[[ WORKING DATA, beginning ]]

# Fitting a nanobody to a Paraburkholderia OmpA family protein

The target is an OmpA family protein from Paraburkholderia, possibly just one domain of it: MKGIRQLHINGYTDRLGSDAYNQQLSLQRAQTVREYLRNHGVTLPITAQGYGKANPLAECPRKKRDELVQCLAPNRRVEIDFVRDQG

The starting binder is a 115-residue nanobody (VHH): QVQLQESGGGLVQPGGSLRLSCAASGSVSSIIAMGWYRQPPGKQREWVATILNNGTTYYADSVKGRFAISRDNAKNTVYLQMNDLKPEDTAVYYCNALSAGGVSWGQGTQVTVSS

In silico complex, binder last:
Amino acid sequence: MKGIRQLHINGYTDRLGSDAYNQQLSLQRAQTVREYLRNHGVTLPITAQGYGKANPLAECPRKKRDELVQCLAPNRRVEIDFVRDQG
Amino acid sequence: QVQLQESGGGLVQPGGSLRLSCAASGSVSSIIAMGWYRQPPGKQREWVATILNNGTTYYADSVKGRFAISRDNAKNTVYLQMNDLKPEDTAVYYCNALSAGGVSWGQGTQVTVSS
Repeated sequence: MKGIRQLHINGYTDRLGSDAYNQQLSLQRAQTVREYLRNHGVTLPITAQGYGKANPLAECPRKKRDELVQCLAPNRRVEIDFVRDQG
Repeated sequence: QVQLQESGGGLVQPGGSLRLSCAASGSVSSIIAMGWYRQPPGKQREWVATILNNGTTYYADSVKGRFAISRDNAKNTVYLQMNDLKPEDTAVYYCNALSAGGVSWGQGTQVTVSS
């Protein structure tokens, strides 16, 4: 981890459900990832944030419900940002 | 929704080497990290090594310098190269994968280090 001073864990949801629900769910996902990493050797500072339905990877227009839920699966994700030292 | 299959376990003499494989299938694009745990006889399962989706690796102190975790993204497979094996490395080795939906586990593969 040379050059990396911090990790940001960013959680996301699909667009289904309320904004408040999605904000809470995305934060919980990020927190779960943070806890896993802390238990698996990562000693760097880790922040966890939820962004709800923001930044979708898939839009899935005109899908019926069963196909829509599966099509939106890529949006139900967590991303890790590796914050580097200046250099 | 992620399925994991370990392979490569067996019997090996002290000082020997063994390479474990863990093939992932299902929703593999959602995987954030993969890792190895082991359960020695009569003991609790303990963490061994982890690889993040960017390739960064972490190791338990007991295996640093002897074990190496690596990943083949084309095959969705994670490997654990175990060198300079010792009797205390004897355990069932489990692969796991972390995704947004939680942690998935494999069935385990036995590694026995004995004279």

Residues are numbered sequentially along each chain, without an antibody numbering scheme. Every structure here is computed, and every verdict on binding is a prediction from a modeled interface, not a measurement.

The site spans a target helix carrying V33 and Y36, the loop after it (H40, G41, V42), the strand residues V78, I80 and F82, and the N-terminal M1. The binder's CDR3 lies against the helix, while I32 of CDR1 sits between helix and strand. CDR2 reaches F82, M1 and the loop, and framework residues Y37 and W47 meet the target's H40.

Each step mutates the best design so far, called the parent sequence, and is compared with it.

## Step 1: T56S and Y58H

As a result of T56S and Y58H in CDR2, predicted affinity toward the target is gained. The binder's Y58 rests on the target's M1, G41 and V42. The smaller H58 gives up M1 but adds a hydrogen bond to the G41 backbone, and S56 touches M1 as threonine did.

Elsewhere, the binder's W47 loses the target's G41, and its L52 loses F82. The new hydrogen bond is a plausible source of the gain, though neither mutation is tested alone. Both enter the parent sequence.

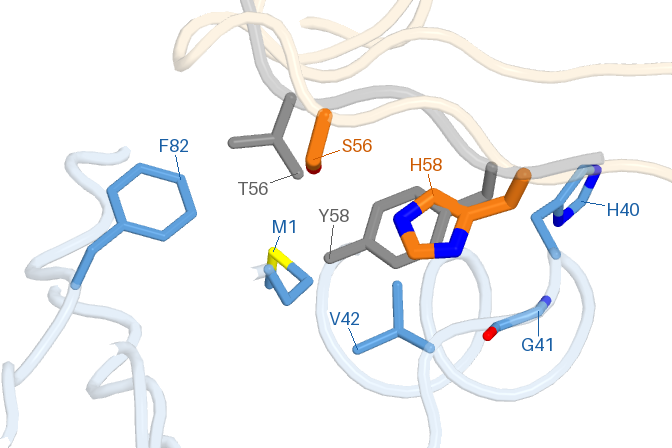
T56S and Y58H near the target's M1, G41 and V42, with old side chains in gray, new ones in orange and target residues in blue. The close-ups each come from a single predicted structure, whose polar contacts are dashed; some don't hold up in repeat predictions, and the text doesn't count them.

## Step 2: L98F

[[ WORKING DATA, end ]]

• ABOUT THIS EXERCISE: The records above must be returned exactly, with each picture omitted.

• ANSWER TO THIS PROBLEM:
# Fitting a nanobody to a Paraburkholderia OmpA family protein

The target is an OmpA family protein from Paraburkholderia, possibly just one domain of it: MKGIRQLHINGYTDRLGSDAYNQQLSLQRAQTVREYLRNHGVTLPITAQGYGKANPLAECPRKKRDELVQCLAPNRRVEIDFVRDQG

The starting binder is a 115-residue nanobody (VHH): QVQLQESGGGLVQPGGSLRLSCAASGSVSSIIAMGWYRQPPGKQREWVATILNNGTTYYADSVKGRFAISRDNAKNTVYLQMNDLKPEDTAVYYCNALSAGGVSWGQGTQVTVSS

In silico complex, binder last:
Amino acid sequence: MKGIRQLHINGYTDRLGSDAYNQQLSLQRAQTVREYLRNHGVTLPITAQGYGKANPLAECPRKKRDELVQCLAPNRRVEIDFVRDQG
Amino acid sequence: QVQLQESGGGLVQPGGSLRLSCAASGSVSSIIAMGWYRQPPGKQREWVATILNNGTTYYADSVKGRFAISRDNAKNTVYLQMNDLKPEDTAVYYCNALSAGGVSWGQGTQVTVSS
Repeated sequence: MKGIRQLHINGYTDRLGSDAYNQQLSLQRAQTVREYLRNHGVTLPITAQGYGKANPLAECPRKKRDELVQCLAPNRRVEIDFVRDQG
Repeated sequence: QVQLQESGGGLVQPGGSLRLSCAASGSVSSIIAMGWYRQPPGKQREWVATILNNGTTYYADSVKGRFAISRDNAKNTVYLQMNDLKPEDTAVYYCNALSAGGVSWGQGTQVTVSS
């Protein structure tokens, strides 16, 4: 981890459900990832944030419900940002 | 929704080497990290090594310098190269994968280090 001073864990949801629900769910996902990493050797500072339905990877227009839920699966994700030292 | 299959376990003499494989299938694009745990006889399962989706690796102190975790993204497979094996490395080795939906586990593969 040379050059990396911090990790940001960013959680996301699909667009289904309320904004408040999605904000809470995305934060919980990020927190779960943070806890896993802390238990698996990562000693760097880790922040966890939820962004709800923001930044979708898939839009899935005109899908019926069963196909829509599966099509939106890529949006139900967590991303890790590796914050580097200046250099 | 992620399925994991370990392979490569067996019997090996002290000082020997063994390479474990863990093939992932299902929703593999959602995987954030993969890792190895082991359960020695009569003991609790303990963490061994982890690889993040960017390739960064972490190791338990007991295996640093002897074990190496690596990943083949084309095959969705994670490997654990175990060198300079010792009797205390004897355990069932489990692969796991972390995704947004939680942690998935494999069935385990036995590694026995004995004279």

Residues are numbered sequentially along each chain, without an antibody numbering scheme. Every structure here is computed, and every verdict on binding is a prediction from a modeled interface, not a measurement.

The site spans a target helix carrying V33 and Y36, the loop after it (H40, G41, V42), the strand residues V78, I80 and F82, and the N-terminal M1. The binder's CDR3 lies against the helix, while I32 of CDR1 sits between helix and strand. CDR2 reaches F82, M1 and the loop, and framework residues Y37 and W47 meet the target's H40.

Each step mutates the best design so far, called the parent sequence, and is compared with it.

## Step 1: T56S and Y58H

As a result of T56S and Y58H in CDR2, predicted affinity toward the target is gained. The binder's Y58 rests on the target's M1, G41 and V42. The smaller H58 gives up M1 but adds a hydrogen bond to the G41 backbone, and S56 touches M1 as threonine did.

Elsewhere, the binder's W47 loses the target's G41, and its L52 loses F82. The new hydrogen bond is a plausible source of the gain, though neither mutation is tested alone. Both enter the parent sequence.

T56S and Y58H near the target's M1, G41 and V42, with old side chains in gray, new ones in orange and target residues in blue. The close-ups each come from a single predicted structure, whose polar contacts are dashed; some don't hold up in repeat predictions, and the text doesn't count them.

## Step 2: L98F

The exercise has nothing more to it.